**Stored items**.
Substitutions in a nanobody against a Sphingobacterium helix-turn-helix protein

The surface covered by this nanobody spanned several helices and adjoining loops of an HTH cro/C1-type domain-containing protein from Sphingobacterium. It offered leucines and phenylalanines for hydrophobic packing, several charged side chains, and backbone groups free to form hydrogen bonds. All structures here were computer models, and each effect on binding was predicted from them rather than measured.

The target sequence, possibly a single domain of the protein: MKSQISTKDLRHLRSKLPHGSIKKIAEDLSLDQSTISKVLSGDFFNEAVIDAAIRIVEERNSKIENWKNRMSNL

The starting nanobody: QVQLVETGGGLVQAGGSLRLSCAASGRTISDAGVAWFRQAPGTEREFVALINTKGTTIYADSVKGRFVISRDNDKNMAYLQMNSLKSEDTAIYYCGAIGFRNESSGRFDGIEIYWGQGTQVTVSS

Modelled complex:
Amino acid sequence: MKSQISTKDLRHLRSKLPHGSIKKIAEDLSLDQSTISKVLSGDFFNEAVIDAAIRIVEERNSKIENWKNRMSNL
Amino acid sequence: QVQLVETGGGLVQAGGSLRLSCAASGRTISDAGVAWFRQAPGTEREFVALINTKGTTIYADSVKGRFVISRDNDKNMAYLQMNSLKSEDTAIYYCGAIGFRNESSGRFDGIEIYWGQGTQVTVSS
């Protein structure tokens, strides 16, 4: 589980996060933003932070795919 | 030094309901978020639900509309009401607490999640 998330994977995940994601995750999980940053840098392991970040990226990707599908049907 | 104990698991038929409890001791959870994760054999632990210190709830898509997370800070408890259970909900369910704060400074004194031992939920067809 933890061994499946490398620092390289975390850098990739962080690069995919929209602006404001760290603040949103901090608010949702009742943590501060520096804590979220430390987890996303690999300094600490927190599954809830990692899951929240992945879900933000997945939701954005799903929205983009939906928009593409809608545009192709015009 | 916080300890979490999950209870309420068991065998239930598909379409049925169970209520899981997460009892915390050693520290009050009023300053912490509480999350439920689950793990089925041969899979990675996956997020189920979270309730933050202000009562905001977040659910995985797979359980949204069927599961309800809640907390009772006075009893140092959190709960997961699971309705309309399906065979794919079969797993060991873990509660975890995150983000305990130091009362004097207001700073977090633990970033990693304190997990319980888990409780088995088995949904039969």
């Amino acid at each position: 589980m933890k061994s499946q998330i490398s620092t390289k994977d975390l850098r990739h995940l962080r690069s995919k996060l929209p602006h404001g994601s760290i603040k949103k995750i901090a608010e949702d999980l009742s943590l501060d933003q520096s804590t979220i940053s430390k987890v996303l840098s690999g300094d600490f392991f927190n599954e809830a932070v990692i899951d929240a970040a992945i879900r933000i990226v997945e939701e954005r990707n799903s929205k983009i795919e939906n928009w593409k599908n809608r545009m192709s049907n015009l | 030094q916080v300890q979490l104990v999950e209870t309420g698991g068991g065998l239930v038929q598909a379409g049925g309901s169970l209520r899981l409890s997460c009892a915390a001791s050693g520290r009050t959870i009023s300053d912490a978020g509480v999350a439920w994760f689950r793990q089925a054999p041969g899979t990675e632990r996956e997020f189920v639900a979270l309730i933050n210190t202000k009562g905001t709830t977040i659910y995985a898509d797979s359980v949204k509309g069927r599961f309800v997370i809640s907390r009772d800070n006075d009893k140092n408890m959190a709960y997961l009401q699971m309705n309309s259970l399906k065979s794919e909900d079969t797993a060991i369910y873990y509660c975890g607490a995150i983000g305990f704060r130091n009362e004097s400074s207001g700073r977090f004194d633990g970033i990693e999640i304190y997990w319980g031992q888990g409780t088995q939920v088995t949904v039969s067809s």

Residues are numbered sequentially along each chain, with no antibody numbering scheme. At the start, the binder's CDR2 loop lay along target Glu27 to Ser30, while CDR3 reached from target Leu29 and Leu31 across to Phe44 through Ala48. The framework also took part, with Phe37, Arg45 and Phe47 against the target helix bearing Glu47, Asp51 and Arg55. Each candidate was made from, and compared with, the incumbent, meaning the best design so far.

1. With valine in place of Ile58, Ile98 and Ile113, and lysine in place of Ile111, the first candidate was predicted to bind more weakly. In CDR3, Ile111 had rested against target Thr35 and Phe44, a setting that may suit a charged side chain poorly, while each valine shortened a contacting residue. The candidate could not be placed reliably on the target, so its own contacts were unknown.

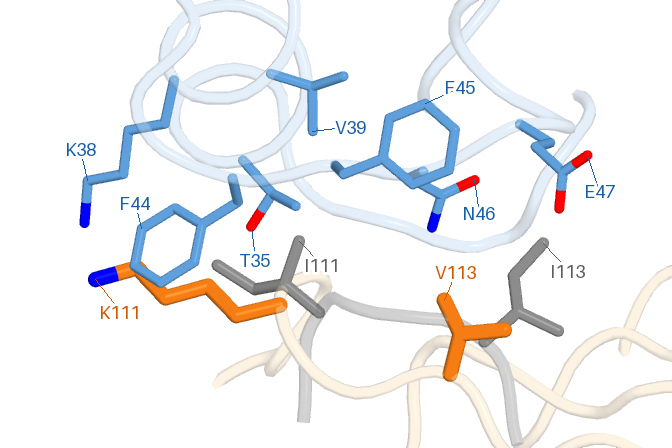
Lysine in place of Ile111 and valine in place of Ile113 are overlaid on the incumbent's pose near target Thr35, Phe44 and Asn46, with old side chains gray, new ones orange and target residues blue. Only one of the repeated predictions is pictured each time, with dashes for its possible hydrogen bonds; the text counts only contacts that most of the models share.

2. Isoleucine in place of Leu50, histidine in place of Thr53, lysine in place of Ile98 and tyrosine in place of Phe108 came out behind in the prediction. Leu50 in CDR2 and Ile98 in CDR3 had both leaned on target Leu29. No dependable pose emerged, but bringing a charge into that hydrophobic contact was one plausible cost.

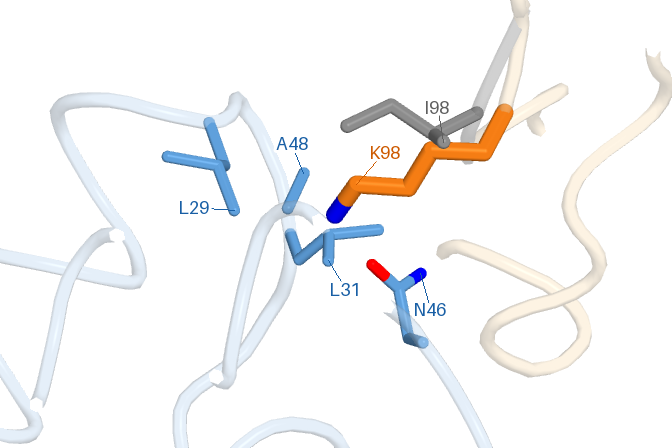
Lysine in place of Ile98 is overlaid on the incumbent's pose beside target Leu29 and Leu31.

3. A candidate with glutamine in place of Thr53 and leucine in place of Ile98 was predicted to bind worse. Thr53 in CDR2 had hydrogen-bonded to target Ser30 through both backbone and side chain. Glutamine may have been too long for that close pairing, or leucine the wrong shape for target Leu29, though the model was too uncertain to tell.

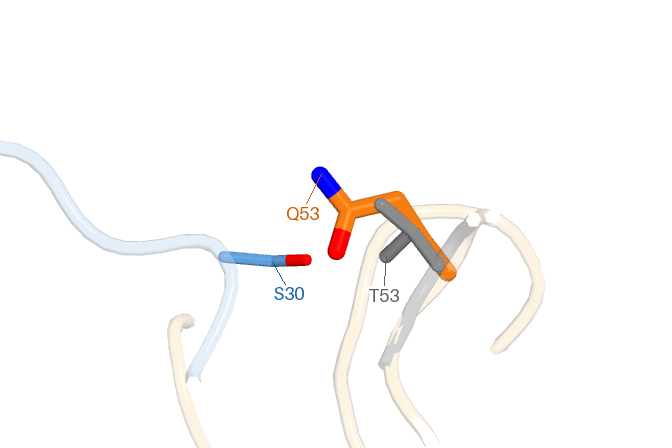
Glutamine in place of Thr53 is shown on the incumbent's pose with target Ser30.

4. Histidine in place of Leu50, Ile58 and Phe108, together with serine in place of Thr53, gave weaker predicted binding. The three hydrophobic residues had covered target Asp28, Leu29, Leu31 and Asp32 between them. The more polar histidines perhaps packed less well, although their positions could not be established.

==

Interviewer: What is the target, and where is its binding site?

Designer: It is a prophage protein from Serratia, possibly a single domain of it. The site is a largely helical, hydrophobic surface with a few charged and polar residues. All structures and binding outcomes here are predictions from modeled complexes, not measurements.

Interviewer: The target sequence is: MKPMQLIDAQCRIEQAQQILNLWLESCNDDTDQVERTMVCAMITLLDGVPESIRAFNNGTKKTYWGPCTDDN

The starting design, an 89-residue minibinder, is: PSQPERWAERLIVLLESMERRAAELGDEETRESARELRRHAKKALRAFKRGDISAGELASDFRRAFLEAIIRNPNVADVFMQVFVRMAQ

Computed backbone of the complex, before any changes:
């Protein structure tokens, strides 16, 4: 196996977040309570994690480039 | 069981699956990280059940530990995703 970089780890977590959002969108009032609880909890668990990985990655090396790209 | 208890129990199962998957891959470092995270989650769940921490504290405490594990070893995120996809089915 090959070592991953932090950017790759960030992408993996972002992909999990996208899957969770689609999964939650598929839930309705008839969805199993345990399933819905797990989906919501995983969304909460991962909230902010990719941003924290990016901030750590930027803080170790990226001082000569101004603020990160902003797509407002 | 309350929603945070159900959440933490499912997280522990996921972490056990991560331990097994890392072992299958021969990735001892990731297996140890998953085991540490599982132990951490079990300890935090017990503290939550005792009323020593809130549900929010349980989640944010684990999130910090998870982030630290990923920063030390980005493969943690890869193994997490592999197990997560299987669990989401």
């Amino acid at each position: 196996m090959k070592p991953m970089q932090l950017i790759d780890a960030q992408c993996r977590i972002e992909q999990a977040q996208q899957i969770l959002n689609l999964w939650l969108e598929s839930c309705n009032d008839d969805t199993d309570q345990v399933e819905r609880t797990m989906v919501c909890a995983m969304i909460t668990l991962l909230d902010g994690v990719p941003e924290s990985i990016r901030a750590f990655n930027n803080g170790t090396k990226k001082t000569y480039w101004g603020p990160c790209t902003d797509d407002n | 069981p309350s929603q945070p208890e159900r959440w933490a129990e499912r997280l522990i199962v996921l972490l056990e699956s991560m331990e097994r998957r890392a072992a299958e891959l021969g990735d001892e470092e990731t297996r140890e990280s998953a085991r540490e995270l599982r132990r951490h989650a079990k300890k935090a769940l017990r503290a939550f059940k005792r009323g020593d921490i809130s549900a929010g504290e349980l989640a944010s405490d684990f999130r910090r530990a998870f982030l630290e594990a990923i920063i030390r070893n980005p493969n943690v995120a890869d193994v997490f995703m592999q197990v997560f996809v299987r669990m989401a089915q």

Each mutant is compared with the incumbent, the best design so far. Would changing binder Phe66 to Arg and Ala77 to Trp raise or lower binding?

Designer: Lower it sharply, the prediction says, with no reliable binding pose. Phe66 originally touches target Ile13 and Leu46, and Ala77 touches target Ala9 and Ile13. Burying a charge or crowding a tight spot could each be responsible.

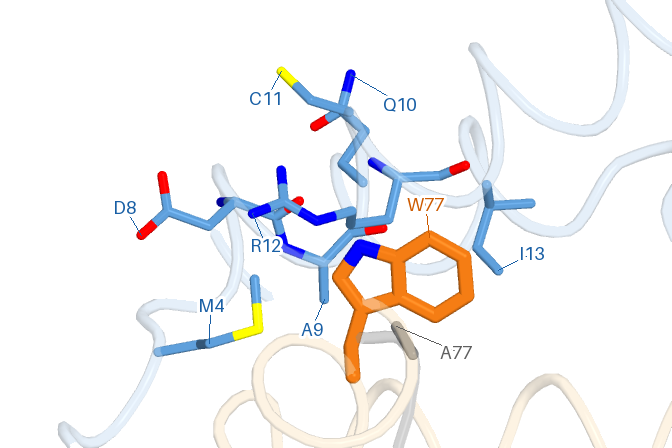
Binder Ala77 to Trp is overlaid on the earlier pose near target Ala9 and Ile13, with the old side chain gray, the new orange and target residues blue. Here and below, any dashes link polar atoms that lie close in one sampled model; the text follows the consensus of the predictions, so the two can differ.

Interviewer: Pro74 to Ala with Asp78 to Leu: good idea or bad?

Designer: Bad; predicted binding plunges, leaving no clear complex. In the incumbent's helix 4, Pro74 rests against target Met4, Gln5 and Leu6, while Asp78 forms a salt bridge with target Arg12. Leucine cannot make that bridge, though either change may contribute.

**Your objective**. Scan the records above for the string "starting", then copy each line where it turns up.

**Result for this exercise**.
The starting nanobody: QVQLVETGGGLVQAGGSLRLSCAASGRTISDAGVAWFRQAPGTEREFVALINTKGTTIYADSVKGRFVISRDNDKNMAYLQMNSLKSEDTAIYYCGAIGFRNESSGRFDGIEIYWGQGTQVTVSS
The starting design, an 89-residue minibinder, is: PSQPERWAERLIVLLESMERRAAELGDEETRESARELRRHAKKALRAFKRGDISAGELASDFRRAFLEAIIRNPNVADVFMQVFVRMAQ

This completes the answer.